■ Data for the task ■
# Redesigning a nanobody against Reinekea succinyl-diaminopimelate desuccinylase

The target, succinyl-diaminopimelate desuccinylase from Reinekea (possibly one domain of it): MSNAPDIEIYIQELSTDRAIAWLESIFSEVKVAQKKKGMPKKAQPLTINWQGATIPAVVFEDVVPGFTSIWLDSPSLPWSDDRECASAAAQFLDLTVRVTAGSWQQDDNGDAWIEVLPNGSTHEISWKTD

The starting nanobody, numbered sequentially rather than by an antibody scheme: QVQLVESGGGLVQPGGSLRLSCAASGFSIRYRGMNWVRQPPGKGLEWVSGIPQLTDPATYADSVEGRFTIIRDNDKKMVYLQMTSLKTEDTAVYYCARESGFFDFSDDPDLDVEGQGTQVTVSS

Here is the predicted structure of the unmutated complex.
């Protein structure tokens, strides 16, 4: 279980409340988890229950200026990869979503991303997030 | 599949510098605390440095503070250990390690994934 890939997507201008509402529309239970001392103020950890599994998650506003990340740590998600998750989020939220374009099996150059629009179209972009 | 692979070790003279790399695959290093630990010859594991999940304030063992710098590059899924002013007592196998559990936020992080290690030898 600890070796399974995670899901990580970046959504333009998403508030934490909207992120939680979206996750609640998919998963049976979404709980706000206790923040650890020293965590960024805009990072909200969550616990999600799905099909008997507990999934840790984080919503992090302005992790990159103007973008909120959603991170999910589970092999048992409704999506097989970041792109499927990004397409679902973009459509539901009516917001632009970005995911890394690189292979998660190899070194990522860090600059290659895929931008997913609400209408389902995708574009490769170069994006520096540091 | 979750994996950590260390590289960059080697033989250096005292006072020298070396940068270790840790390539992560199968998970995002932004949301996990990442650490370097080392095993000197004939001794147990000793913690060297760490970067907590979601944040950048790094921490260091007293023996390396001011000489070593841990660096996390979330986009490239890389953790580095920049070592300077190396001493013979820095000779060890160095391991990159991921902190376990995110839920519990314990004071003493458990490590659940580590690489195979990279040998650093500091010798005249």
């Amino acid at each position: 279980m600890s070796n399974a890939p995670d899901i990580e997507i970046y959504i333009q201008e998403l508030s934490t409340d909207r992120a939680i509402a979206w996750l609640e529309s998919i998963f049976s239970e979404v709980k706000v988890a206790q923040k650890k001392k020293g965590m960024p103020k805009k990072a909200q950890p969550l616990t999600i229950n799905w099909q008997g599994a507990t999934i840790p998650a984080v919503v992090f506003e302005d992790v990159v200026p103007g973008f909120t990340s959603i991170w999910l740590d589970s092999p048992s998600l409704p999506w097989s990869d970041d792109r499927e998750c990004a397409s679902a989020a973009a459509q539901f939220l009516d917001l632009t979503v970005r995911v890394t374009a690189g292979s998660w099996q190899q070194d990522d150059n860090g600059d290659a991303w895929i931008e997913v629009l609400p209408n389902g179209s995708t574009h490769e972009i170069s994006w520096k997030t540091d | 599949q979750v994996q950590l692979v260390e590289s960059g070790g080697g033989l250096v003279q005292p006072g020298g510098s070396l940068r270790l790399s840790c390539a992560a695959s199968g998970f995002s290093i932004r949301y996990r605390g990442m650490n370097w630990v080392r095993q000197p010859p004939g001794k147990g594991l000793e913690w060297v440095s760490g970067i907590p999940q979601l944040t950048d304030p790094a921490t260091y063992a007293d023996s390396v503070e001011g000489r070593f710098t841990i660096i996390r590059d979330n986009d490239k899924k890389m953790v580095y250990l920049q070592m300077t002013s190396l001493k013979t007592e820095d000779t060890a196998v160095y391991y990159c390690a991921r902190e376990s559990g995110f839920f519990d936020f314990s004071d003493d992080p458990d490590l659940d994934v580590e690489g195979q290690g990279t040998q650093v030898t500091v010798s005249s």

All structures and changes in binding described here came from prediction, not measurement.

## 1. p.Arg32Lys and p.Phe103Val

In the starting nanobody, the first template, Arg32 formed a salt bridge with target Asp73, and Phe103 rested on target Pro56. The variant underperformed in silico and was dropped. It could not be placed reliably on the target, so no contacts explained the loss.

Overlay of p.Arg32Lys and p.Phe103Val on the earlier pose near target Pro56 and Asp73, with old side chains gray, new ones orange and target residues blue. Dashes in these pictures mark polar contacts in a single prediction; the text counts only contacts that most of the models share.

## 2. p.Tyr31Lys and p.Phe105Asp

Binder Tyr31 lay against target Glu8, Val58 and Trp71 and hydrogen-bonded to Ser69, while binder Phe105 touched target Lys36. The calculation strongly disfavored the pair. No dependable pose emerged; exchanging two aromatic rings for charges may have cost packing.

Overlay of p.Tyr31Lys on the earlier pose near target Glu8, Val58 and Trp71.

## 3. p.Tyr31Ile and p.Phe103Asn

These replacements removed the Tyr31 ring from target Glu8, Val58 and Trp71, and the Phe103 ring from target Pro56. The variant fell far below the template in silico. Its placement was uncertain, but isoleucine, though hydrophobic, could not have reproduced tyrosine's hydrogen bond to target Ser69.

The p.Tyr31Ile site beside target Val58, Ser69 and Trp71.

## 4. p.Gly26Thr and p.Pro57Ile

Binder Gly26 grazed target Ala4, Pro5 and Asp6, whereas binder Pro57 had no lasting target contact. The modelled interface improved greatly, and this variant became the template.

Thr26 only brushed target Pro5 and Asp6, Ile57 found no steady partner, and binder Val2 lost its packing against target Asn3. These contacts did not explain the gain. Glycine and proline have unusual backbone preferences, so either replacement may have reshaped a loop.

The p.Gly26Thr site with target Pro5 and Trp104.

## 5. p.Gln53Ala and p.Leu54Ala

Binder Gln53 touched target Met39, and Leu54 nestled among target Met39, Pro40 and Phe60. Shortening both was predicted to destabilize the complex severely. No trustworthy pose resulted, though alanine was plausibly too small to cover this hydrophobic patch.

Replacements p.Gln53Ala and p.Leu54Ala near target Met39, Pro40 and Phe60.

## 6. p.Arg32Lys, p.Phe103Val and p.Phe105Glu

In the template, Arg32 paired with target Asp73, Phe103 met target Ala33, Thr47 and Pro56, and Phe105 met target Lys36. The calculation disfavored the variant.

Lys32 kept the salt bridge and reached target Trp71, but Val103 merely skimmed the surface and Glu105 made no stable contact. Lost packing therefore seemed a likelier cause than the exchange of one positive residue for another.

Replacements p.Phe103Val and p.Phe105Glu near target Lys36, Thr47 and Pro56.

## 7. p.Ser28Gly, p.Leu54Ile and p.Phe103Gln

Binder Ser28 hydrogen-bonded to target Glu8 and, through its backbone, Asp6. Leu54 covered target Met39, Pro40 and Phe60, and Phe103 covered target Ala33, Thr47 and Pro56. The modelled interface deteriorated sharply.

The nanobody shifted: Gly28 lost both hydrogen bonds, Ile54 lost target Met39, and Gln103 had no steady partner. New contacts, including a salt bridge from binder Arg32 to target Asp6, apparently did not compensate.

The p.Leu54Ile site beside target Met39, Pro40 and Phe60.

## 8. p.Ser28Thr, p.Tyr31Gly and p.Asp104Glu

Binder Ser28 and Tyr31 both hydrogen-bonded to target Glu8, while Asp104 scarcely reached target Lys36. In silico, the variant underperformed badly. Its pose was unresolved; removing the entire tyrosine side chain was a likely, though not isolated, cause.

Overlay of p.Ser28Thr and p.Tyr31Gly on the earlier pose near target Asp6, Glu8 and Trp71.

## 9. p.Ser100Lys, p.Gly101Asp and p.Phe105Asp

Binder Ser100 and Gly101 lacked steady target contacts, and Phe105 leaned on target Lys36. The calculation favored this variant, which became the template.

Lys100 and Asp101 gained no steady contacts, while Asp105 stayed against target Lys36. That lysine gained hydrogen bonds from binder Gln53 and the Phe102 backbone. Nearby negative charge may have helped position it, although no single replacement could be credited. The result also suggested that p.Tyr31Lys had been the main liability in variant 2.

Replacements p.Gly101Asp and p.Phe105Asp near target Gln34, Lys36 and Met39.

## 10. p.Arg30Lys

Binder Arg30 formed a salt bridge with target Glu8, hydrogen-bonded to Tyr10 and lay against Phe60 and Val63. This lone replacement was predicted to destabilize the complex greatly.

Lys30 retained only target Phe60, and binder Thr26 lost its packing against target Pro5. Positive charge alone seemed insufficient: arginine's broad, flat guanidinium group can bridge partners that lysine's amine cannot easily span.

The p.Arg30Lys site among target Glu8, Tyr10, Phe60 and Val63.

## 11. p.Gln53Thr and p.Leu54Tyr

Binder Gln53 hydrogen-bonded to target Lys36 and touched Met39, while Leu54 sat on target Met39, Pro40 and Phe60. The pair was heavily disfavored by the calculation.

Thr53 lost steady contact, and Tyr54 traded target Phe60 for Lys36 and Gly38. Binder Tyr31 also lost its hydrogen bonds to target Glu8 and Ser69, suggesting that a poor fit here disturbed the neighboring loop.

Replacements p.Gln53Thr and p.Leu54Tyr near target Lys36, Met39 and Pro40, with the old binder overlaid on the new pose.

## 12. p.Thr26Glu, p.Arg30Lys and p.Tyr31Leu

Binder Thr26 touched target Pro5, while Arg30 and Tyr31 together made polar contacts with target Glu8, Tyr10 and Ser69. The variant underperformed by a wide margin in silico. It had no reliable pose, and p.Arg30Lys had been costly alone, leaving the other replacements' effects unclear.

■ Task to carry out ■
Please give back exactly the lines of the listing above that run from the one containing "The nanobody shifted: Gly28" through the one containing "## 8. p.Ser28Thr, p.Tyr31Gly and p.Asp104Glu", and only those.

■ Your response ■
The nanobody shifted: Gly28 lost both hydrogen bonds, Ile54 lost target Met39, and Gln103 had no steady partner. New contacts, including a salt bridge from binder Arg32 to target Asp6, apparently did not compensate.

The p.Leu54Ile site beside target Met39, Pro40 and Phe60.

## 8. p.Ser28Thr, p.Tyr31Gly and p.Asp104Glu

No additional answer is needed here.